3. The gene sequence -794 CATT had no role in any of the Alopecia
areata groups studied.
4. Increased frequency of C/7-CATT gene sequences in patient’s
early onset of Alopecia areata was observed as compared to the
cells with G/5-CATT gene sequences.
The MIF-173*C-CATT7 gene sequence has already been identified
in association with development of juvenile idiopathic arthritis
and gene sequence CATT -794 with rheumatoid arthritis. Since MIF
is secreted by T cells and macrophages in response to inflammatory
stimuli and as we already know, T cells have a key role to play
in Alopecia areata development, the levels of MIF in the serum
in alopecic patients may also be increased by T cell activation.
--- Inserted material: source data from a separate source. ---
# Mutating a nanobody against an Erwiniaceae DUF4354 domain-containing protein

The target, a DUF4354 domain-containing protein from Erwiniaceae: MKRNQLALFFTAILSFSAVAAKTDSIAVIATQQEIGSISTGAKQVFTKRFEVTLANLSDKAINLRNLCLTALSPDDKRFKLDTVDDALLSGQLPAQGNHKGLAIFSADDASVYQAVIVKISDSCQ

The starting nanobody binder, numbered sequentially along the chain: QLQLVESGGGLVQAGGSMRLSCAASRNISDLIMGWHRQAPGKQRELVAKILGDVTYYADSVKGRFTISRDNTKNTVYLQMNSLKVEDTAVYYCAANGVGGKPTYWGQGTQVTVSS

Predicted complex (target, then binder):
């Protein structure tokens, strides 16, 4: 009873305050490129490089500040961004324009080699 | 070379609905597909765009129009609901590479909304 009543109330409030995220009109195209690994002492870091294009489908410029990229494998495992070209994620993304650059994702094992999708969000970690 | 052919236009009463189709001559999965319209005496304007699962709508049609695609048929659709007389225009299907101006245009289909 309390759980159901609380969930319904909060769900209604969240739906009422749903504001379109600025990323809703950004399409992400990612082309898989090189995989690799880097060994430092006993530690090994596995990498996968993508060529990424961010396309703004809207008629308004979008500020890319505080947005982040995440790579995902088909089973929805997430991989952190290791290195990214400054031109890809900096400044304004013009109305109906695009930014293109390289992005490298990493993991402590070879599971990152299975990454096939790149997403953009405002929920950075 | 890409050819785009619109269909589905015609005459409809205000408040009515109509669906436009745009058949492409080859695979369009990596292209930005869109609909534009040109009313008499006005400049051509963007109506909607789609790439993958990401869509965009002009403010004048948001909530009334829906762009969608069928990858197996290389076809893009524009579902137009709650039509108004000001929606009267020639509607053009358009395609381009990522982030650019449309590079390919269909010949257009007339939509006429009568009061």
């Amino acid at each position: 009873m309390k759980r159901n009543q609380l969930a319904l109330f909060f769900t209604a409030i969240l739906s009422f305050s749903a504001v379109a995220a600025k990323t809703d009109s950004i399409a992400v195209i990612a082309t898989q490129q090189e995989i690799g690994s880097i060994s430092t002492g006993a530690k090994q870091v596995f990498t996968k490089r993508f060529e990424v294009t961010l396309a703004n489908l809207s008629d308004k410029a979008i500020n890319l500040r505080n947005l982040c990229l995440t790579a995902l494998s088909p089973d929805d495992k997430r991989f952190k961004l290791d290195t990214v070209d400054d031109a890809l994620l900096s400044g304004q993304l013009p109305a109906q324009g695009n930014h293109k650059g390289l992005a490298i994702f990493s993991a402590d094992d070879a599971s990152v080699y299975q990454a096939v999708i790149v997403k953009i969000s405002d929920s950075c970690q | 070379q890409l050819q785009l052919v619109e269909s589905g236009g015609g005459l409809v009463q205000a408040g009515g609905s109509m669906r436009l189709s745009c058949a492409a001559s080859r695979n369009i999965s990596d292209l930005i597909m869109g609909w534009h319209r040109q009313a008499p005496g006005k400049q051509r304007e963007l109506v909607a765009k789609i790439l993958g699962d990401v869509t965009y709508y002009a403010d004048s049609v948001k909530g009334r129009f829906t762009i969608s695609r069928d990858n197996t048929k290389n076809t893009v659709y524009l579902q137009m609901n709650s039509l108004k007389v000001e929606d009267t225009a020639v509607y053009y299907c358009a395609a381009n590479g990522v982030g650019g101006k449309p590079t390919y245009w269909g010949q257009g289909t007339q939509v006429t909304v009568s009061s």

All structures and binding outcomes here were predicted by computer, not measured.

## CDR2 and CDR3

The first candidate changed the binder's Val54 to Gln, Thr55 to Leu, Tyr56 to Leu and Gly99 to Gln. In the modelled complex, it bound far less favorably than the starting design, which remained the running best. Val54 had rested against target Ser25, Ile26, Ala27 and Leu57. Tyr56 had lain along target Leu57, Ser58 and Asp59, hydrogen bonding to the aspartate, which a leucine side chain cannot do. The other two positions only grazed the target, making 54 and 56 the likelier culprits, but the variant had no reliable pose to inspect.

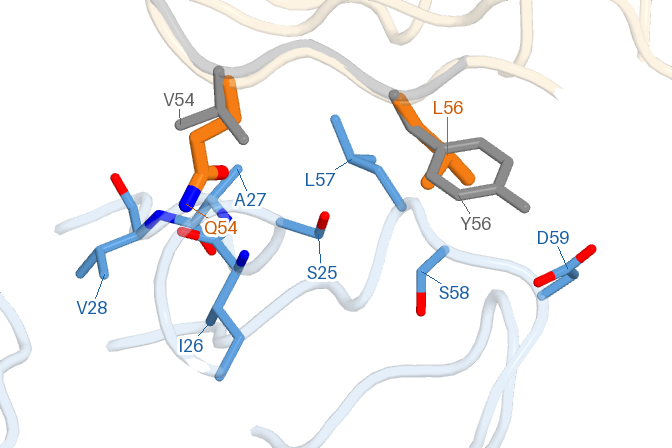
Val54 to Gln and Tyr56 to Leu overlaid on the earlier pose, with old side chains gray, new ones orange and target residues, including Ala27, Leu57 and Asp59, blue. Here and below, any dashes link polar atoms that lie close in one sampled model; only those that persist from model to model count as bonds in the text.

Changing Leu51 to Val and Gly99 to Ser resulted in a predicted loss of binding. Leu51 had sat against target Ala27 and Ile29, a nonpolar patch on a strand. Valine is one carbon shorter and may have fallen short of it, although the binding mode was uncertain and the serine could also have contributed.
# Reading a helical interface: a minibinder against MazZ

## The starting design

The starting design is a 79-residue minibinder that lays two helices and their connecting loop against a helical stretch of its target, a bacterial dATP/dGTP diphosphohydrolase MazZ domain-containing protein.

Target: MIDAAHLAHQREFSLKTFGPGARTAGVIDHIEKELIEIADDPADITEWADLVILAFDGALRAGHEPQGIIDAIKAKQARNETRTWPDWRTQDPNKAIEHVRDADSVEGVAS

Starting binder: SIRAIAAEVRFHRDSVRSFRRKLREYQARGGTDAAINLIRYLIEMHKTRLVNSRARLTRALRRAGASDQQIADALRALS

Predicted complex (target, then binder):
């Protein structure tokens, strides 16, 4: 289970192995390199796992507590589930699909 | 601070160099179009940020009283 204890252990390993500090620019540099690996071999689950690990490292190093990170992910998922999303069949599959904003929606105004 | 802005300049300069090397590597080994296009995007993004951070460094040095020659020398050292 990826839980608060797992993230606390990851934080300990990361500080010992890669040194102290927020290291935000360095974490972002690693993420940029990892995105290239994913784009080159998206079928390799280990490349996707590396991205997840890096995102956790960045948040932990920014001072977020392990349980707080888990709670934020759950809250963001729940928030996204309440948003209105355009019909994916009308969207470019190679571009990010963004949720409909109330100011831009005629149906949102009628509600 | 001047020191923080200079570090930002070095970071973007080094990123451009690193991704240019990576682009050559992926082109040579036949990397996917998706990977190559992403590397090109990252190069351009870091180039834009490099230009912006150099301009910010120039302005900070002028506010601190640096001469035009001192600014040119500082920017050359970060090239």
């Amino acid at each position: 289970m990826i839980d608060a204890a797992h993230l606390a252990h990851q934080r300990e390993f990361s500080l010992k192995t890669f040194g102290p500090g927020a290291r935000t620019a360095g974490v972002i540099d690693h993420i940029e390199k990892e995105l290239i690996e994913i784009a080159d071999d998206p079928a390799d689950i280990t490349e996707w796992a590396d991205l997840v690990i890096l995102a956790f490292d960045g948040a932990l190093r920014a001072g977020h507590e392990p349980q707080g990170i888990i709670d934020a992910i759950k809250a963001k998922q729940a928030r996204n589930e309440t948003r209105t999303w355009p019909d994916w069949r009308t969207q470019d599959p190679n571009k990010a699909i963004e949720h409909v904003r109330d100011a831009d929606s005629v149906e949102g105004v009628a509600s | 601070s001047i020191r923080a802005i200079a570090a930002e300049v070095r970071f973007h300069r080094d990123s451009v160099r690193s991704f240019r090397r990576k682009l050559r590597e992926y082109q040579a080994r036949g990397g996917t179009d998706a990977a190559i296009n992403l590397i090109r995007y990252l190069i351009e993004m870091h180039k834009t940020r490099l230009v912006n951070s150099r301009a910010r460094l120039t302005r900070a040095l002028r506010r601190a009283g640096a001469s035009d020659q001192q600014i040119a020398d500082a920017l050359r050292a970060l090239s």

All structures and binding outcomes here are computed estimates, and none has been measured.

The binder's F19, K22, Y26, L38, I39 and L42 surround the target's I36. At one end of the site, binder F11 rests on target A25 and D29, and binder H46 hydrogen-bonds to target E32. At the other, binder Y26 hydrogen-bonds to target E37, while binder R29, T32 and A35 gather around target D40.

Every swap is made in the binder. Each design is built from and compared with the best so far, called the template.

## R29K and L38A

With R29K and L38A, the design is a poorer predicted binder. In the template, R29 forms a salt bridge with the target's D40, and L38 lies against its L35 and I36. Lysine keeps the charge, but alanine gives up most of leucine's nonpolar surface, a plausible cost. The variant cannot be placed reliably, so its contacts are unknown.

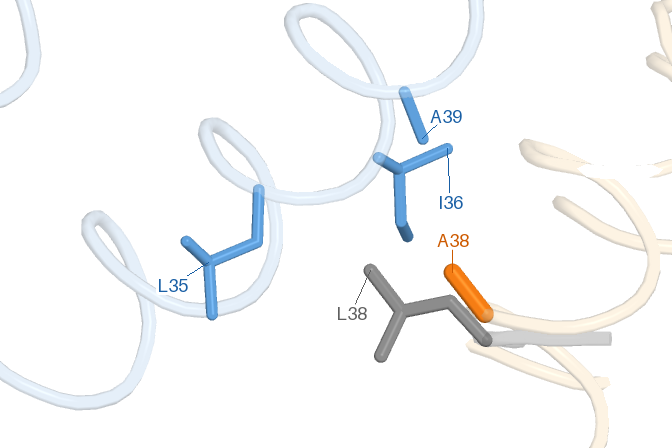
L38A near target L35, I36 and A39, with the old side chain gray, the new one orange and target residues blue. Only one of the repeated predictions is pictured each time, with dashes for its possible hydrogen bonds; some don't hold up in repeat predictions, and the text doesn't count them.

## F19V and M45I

MIF has a homeostatic relation with Tumor necrosis factor-alpha
and damage of hair follicles is due to the presence of this and
other inflammatory cytokines. Considering all these processes
that work in the onset and development of Alopecia areata, it
is very clear that MIF may also have a considerable role to play
in the process. Extensive Alopecia areata may be due, at least
in part, to particular types of gene sequences for the MIF gene.
Macrophage migration inhibition factor gene sequences are a strong risk factor for early onset of extensive alopecia areata references
- Shimizu T, Hizawa N, Honda A, Zhao Y, Abe R, Watanabe H, Nishihira
J, Nishimura M, Shimizu H. Promoter
region polymorphism of macrophage migration inhibitory factor
is strong risk factor for young onset of extensive alopecia
areata. Genes Immun. 2005 Jun;6(4):285-9.